- Born: 1810
- Died: 1 June 1854 (aged 43–44)
- Occupation: Royal Navy captain

= Henry Wells Giffard =

British Royal Navy captain

Henry Wells Giffard (1810 – 1 June 1854) was a British Royal Navy captain.

==Biography==
Giffard was the son of Admiral John Giffard (d. 1851). He entered the navy in 1824; was a midshipman of the Asia at the Battle of Navarino, 20 October 1827; was promoted to the rank of lieutenant on 4 March 1831; and after serving in the Mediterranean and on the East Indian station was made commander on 22 February 1838. In 1839 he commissioned the Cruiser of 16 guns, in which he went out to China and took part in the capture of Chusan and Canton. He was advanced to post-rank on 8 June 1841; but continuing in command of the Cruiser, was present at the reduction of Amoy and Chinghae. He returned to England in 1842, and in 1846–7 was captain of the Penelope, bearing the Broad pennant of Sir Charles Hotham, on the coast of Africa.

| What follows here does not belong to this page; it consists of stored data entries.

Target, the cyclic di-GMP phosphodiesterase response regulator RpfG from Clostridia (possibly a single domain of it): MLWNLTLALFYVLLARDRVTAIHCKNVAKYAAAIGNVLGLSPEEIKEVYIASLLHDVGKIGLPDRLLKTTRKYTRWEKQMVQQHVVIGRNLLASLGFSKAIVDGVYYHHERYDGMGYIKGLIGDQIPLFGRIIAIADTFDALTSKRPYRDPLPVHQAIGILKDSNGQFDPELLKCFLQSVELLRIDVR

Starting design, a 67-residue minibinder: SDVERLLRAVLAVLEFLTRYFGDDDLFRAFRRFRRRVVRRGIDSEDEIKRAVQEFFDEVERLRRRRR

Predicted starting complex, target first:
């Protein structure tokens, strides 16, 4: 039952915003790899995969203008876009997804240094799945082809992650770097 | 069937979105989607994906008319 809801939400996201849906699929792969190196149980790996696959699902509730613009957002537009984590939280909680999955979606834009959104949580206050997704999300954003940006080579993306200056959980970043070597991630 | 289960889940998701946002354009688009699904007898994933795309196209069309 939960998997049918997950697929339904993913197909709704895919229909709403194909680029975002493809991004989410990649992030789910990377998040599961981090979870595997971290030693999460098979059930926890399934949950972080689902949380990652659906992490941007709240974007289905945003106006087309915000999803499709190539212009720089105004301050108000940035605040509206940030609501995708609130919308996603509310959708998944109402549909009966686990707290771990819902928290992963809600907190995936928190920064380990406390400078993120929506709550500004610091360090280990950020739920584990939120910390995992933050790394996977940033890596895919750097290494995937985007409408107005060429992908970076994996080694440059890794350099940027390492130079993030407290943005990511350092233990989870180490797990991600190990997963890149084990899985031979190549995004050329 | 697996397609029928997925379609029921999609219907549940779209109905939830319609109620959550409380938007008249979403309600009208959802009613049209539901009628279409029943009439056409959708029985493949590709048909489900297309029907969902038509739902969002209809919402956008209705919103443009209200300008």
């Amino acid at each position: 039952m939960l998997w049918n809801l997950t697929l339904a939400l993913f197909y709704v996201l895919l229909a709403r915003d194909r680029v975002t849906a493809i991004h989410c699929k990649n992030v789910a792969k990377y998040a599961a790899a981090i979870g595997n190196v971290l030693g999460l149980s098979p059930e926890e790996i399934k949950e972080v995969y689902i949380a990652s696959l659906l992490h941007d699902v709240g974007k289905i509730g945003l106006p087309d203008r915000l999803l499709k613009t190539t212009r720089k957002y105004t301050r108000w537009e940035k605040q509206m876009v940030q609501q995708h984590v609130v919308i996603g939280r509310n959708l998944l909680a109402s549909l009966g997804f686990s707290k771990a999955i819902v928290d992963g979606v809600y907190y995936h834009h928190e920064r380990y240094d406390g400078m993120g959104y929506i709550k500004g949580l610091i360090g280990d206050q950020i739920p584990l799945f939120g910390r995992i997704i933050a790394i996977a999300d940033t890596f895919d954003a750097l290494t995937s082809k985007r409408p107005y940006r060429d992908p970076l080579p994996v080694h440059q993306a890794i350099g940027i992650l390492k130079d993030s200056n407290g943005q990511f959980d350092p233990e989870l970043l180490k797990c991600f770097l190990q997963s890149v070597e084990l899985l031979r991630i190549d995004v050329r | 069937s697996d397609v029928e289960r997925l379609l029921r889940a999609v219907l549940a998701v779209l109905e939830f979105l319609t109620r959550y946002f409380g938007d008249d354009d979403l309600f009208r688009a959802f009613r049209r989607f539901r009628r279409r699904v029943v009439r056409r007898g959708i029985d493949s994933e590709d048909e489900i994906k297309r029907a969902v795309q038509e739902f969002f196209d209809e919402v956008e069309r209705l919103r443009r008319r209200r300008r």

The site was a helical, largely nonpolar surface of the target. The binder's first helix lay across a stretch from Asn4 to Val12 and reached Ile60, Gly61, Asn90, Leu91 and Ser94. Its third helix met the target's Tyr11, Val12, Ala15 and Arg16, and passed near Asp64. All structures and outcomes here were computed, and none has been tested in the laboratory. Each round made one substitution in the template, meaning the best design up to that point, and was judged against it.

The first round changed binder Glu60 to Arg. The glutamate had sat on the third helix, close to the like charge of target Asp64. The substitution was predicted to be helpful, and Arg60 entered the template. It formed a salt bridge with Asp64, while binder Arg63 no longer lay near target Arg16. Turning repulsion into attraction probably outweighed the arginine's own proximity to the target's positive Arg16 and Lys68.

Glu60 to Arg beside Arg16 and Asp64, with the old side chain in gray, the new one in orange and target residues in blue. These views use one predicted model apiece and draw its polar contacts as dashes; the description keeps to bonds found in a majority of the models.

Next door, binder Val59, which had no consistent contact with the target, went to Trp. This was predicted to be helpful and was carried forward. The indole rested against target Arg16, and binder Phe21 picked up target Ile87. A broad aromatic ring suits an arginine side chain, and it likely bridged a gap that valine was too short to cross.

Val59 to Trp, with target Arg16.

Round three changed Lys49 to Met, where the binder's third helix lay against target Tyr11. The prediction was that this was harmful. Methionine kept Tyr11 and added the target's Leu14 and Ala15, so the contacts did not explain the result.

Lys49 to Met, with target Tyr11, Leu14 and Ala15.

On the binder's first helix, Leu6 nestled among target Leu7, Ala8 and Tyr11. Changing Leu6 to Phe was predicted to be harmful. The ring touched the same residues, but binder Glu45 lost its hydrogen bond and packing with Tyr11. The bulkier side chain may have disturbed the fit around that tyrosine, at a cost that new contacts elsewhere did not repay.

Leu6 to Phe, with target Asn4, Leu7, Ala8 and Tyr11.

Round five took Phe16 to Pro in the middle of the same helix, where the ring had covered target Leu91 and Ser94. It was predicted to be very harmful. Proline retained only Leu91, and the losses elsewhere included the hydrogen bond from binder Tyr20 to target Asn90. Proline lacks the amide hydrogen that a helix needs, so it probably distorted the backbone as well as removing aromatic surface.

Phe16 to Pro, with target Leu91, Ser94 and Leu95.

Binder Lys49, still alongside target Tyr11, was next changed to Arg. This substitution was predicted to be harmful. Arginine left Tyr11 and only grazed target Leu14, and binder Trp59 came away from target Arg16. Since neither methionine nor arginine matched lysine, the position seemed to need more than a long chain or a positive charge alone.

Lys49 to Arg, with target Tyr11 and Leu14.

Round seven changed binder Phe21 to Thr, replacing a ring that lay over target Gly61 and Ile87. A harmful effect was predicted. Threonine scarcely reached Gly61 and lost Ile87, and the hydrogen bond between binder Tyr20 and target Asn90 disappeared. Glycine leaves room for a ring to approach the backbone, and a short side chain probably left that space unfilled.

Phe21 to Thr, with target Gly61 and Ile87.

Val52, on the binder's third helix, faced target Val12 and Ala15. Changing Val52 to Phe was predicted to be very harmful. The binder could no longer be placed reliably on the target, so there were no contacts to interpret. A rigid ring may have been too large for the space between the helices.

In June 1852 he was appointed to the Tiger, paddle-wheel frigate, for service in the Mediterranean, and in 1854 attached to the fleet in the Black Sea. On 11 May the Tiger, in company with two other steamers, was detached from the fleet off Sebastopol, and early on the following morning in a dense fog took the ground close under a cliff a little to the south of Odessa. As soon as she was discovered from the shore, the Russians brought up a battery of field-pieces, and from the edge of the cliff opened a plunging fire of shot, shell, and carcasses, to which the Tiger's guns were unable to reply. The ship was soon set on fire, shell and shrapnel were sweeping her decks, resistance was impossible, and Giffard, severely wounded in the leg, was carried down to the surgeon. Under these circumstances he ordered the ship to be surrendered, and the officers and men, becoming prisoners of war, were hastily sent ashore; Giffard, whose leg had just been amputated, being passed into a boat through a maindeck port. Every care and attention seems to have been shown to the wounded, but the shock to Giffard's system, added to the anxiety and depression of spirits, proved fatal, and he died on 1 June. ‘He died as he lived, a religious man, much regretted by all,’ is the comment of one of the Tiger's officers. He was buried at Odessa with military honours.

Giffard married, in 1846, Ella Emilia, daughter of Major-general Sir Benjamin C. Stephenson, G.C.H., and left issue, among others, Vice-admiral George Augustus Giffard, C.M.G. (b. 1849), who, as a lieutenant of the Alert, served in the Arctic expedition of 1875–6.